Is it refreshing that Wall Street is now getting back to basics? Is this what will make America great once again? Bank of America bought Merrill Lynch, in what will surely go down in history as one of the greatest bait-and-switch sales in the history of the brokerage industry. It is clear that this is a sale for which the customer was not suitable, that the buyer did not have the requisite sophistication, or financial wherewithal, to make this purchase. Where were the Risk Managers? Where the Compliance Officers?

Now Citi is foisting the rubble of Barney – Smith, that is – upon Morgan Stanley. Morgan, with its history as an investment bank, knows a thing or two about selling. But Morgan Stanley is now a bank. By which we mean, a “bank” bank. What is a bank doing hiring 20,000 stockbrokers?

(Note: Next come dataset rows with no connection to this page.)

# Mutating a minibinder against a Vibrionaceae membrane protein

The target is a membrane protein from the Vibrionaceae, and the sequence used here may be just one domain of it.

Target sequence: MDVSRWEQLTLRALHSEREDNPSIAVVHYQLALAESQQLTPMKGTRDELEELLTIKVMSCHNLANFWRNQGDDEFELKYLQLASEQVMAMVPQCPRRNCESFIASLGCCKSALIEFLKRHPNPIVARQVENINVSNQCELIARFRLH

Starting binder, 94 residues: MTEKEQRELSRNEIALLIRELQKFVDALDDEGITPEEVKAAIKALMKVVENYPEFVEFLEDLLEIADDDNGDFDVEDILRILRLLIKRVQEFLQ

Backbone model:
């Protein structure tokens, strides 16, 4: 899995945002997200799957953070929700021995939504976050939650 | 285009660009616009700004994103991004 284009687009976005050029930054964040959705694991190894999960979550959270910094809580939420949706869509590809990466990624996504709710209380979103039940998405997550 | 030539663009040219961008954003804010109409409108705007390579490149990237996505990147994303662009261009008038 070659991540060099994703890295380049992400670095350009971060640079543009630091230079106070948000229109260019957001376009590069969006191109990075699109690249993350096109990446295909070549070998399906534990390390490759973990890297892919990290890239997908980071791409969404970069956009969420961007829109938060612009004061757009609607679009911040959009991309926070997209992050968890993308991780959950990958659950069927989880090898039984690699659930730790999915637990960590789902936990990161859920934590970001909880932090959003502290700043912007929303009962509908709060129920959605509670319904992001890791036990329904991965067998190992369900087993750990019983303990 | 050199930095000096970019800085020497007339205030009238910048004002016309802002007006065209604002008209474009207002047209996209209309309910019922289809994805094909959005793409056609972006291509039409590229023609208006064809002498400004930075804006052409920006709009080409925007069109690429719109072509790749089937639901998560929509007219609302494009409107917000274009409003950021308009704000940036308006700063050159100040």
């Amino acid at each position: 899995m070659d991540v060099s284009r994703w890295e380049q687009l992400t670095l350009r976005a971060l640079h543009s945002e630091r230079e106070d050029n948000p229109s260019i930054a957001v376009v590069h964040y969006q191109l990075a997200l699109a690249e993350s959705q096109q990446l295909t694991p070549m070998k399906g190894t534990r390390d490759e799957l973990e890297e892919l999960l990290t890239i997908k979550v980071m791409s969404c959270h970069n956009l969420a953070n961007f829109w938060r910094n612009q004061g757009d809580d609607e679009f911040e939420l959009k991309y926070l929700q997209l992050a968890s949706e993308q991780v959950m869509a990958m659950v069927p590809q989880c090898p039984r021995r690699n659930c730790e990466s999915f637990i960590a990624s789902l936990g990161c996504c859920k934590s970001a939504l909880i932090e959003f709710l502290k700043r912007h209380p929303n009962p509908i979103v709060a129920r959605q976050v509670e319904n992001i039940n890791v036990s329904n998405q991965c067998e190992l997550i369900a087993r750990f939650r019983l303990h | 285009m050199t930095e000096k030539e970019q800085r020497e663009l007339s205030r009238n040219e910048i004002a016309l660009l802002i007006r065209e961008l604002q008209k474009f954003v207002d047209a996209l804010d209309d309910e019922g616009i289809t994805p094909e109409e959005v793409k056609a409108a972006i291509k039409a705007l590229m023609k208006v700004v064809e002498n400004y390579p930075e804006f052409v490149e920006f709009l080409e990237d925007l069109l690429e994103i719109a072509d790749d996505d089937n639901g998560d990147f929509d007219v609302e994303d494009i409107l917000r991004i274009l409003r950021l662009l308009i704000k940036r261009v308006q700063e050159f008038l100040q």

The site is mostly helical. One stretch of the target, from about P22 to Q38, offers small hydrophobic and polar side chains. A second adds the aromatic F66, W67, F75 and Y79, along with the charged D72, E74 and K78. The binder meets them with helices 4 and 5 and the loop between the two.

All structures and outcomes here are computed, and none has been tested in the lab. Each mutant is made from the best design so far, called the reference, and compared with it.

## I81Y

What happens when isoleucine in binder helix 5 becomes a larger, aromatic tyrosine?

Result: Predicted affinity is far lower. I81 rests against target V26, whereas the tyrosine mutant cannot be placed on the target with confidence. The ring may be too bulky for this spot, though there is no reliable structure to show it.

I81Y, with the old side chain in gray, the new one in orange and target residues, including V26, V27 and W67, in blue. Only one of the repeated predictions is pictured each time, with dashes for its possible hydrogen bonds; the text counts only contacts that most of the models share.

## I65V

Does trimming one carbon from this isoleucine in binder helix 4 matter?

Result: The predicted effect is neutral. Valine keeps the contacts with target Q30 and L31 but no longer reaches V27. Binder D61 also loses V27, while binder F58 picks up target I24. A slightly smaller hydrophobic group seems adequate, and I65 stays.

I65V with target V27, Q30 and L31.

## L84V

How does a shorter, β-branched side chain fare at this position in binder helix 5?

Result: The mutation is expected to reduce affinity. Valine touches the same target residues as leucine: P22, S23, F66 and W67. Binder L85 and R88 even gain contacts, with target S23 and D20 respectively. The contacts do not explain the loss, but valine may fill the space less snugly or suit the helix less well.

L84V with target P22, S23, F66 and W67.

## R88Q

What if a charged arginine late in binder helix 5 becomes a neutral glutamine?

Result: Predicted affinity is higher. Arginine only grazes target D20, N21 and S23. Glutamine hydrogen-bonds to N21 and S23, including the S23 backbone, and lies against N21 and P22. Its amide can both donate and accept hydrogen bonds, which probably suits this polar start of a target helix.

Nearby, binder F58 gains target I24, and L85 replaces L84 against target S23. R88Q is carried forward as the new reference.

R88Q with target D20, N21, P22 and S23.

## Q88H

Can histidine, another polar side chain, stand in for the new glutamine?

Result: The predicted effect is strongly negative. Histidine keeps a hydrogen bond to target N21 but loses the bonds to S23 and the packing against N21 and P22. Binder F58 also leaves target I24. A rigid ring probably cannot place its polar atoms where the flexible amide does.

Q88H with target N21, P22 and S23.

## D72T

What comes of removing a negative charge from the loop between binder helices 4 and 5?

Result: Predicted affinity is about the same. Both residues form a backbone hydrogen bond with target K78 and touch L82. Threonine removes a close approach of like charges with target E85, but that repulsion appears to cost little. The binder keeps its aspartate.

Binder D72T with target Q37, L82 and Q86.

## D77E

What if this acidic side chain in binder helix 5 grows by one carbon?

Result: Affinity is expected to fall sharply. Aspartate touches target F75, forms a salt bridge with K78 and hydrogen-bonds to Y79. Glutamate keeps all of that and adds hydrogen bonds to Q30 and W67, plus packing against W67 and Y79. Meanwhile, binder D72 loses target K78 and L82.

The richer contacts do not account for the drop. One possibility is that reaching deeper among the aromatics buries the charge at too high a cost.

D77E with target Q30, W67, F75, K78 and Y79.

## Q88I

The Financial Times (January 14, page 21, “Analysts Pick Gloomy Time to Sound Optimistic”) looks at the building tsunami of bullishness on Wall Street, focusing on “the upbeat assessment of prospects – including a double-digit recovery in S&P 500 company earnings by the end of the year.” This article is required reading for anyone within sniffing distance of a brokerage account, and spells out the combination of constraint and groupthink that drive investor dollars down drains that “nobody could have predicted.”

Call us nobody – and forgive the self-serving plug – but this is why a thinking person with a dollar wants a Research Edge investment process, and not a Wall Street process. The standard Wall Street research model referred to in the Financial Times article is designed not to bring investors money making investments, but to generate revenues for brokerage firms, in the form of commissions. “Gross”.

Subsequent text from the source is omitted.